La trémie face à laquelle nous déjeunons est un monstrueux amas de blocs sertis dans une gangue d'argile. Deux misérables étais tout rouillés donnent l'illusion qu'ils peuvent empêcher le bazar de s'effondrer et de couper du monde les malheureux qui auraient eu l'inconscience de passer de l'autre côté. Rien que de regarder la dizaine de mètres (en hauteur) de glaise et de roche instable surplombant le passage et qui ne demandent qu'à se disloquer, il me vient des bouffées claustrophobes.
Tout à nos frissons rétrospectifs nous remballons et attaquons la remontée. Dada passe devant prétextant son grand âge et son emphysème qui sont susceptibles de le ralentir. Je le soupçonne d'avoir surtout une vigoureuse envie de chier car, mine de rien, le Grand Homme a encore de la ressource. Francis le suit mais très vite nous l'entendons pester après son kit qui semble trouver un malin plaisir à s'entortiller dans ses pattes. Je le rejoins et lui propose de souffler un peu car il est rouge comme un coquelicot. Du coup je le double en lui promettant de l'attendre en cas de sortie de puits un peu trop scabreuse. Ce ne sera pas nécessaire car Gomez et le Martel ont fait un beau travail de calibrage et d'équipenent qui rendent ce trou très agréable à parcourir. Je grimpe tranquilou car manquant un peu de pratique cordesque ces dernières semaines et passe le museau dehors vers 15h30. J'y trouve un Dada quelque peu frigorifié qui m'annonce être sorti vers 15h. C'est bien ce que je pensais, il est monté comme une fusée pour aller caguer; mais on ne peut pas lui jeter la pierre : l'eau lui file la chiasse alors que le pinard a tendance à le constiper. Je vous rappelle qu'à cause de Francis le malheureux a été privé de vin ce midi.

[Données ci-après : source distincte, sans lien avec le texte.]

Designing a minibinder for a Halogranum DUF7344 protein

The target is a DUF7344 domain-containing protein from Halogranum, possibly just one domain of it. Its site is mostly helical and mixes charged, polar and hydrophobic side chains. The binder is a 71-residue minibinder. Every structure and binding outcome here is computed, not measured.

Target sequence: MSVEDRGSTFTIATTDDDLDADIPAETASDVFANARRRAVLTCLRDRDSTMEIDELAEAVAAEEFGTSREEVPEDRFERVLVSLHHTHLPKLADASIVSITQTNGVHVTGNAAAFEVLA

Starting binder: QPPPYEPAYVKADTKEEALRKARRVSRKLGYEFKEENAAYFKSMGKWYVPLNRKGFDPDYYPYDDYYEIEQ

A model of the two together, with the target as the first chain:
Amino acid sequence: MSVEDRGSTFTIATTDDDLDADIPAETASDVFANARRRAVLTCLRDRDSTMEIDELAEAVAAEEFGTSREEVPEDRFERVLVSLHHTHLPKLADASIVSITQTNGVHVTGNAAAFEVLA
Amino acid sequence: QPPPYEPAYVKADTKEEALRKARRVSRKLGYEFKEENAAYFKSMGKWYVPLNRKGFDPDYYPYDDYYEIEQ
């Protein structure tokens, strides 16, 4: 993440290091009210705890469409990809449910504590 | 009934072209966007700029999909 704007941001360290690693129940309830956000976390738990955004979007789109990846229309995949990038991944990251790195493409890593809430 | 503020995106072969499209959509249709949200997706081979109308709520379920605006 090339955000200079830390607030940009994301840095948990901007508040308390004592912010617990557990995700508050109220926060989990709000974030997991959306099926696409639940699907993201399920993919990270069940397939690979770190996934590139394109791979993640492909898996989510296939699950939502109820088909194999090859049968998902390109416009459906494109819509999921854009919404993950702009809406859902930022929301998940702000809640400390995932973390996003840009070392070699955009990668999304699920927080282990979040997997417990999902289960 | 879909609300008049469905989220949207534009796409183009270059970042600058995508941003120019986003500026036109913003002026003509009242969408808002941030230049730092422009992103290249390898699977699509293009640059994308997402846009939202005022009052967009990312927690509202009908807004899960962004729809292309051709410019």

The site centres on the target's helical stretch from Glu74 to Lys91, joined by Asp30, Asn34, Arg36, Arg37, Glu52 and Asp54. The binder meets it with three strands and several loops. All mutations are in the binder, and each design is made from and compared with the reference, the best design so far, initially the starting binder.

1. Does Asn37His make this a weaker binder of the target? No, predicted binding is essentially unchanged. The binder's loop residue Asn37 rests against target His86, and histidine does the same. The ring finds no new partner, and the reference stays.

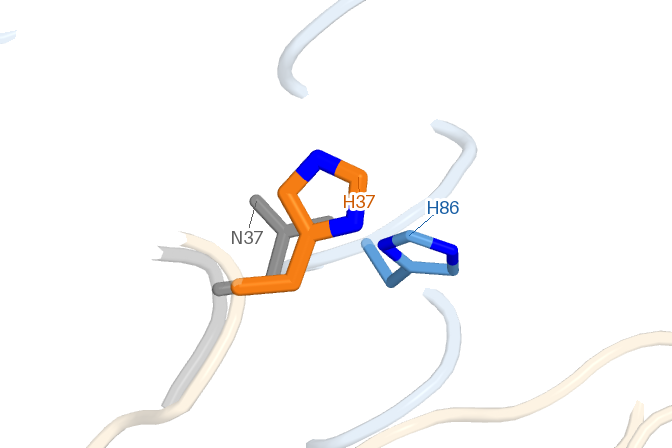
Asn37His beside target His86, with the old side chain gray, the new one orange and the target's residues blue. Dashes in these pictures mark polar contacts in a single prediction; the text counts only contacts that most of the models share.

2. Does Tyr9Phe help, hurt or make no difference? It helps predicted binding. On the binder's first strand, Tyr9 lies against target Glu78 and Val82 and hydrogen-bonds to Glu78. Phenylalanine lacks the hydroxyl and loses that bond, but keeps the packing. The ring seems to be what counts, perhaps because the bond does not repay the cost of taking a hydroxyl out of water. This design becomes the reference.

En attendant la sortie du père Francis il m'amène à quelques encâblures du trou pour me montrer dans le lointain la baume à flanc de doline qui a inspiré Gomez pour baptiser son aven. Il est rare qu'un spéléo nomme une découverte avec le nom d'un truc situé 200 mètres plus loin. Le Président, comme beaucoup de speléos découvreurs, baptise un trou en lui donnant le nom d'un machin quelconque trouvé à proximité : un préservatif usagé et hop ! voilà l' "Aven de la Capote"... Alain Gomez, lui, est à part, c'est une sorte de poète de la spéléologie qui sait prendre du recul (au moins deux cent mètres...).
Mathieu émerge bon dernier à 16h00 après avoir récolté quelques échantillons de roche à l'attention de l'ami François, puis nous décarrons fissa vers les voitures car le soleil disparaît déjà à l'horizon et la température dégringole de minutes en minutes.
Après moultes reports, le GSV aura finalement eu raison de quelques 180 mètres de ce bel aven, certes sans pinard, mais avec la certitude que la remontée aurait été bien moins agréable avec quelques verres dans le cornet.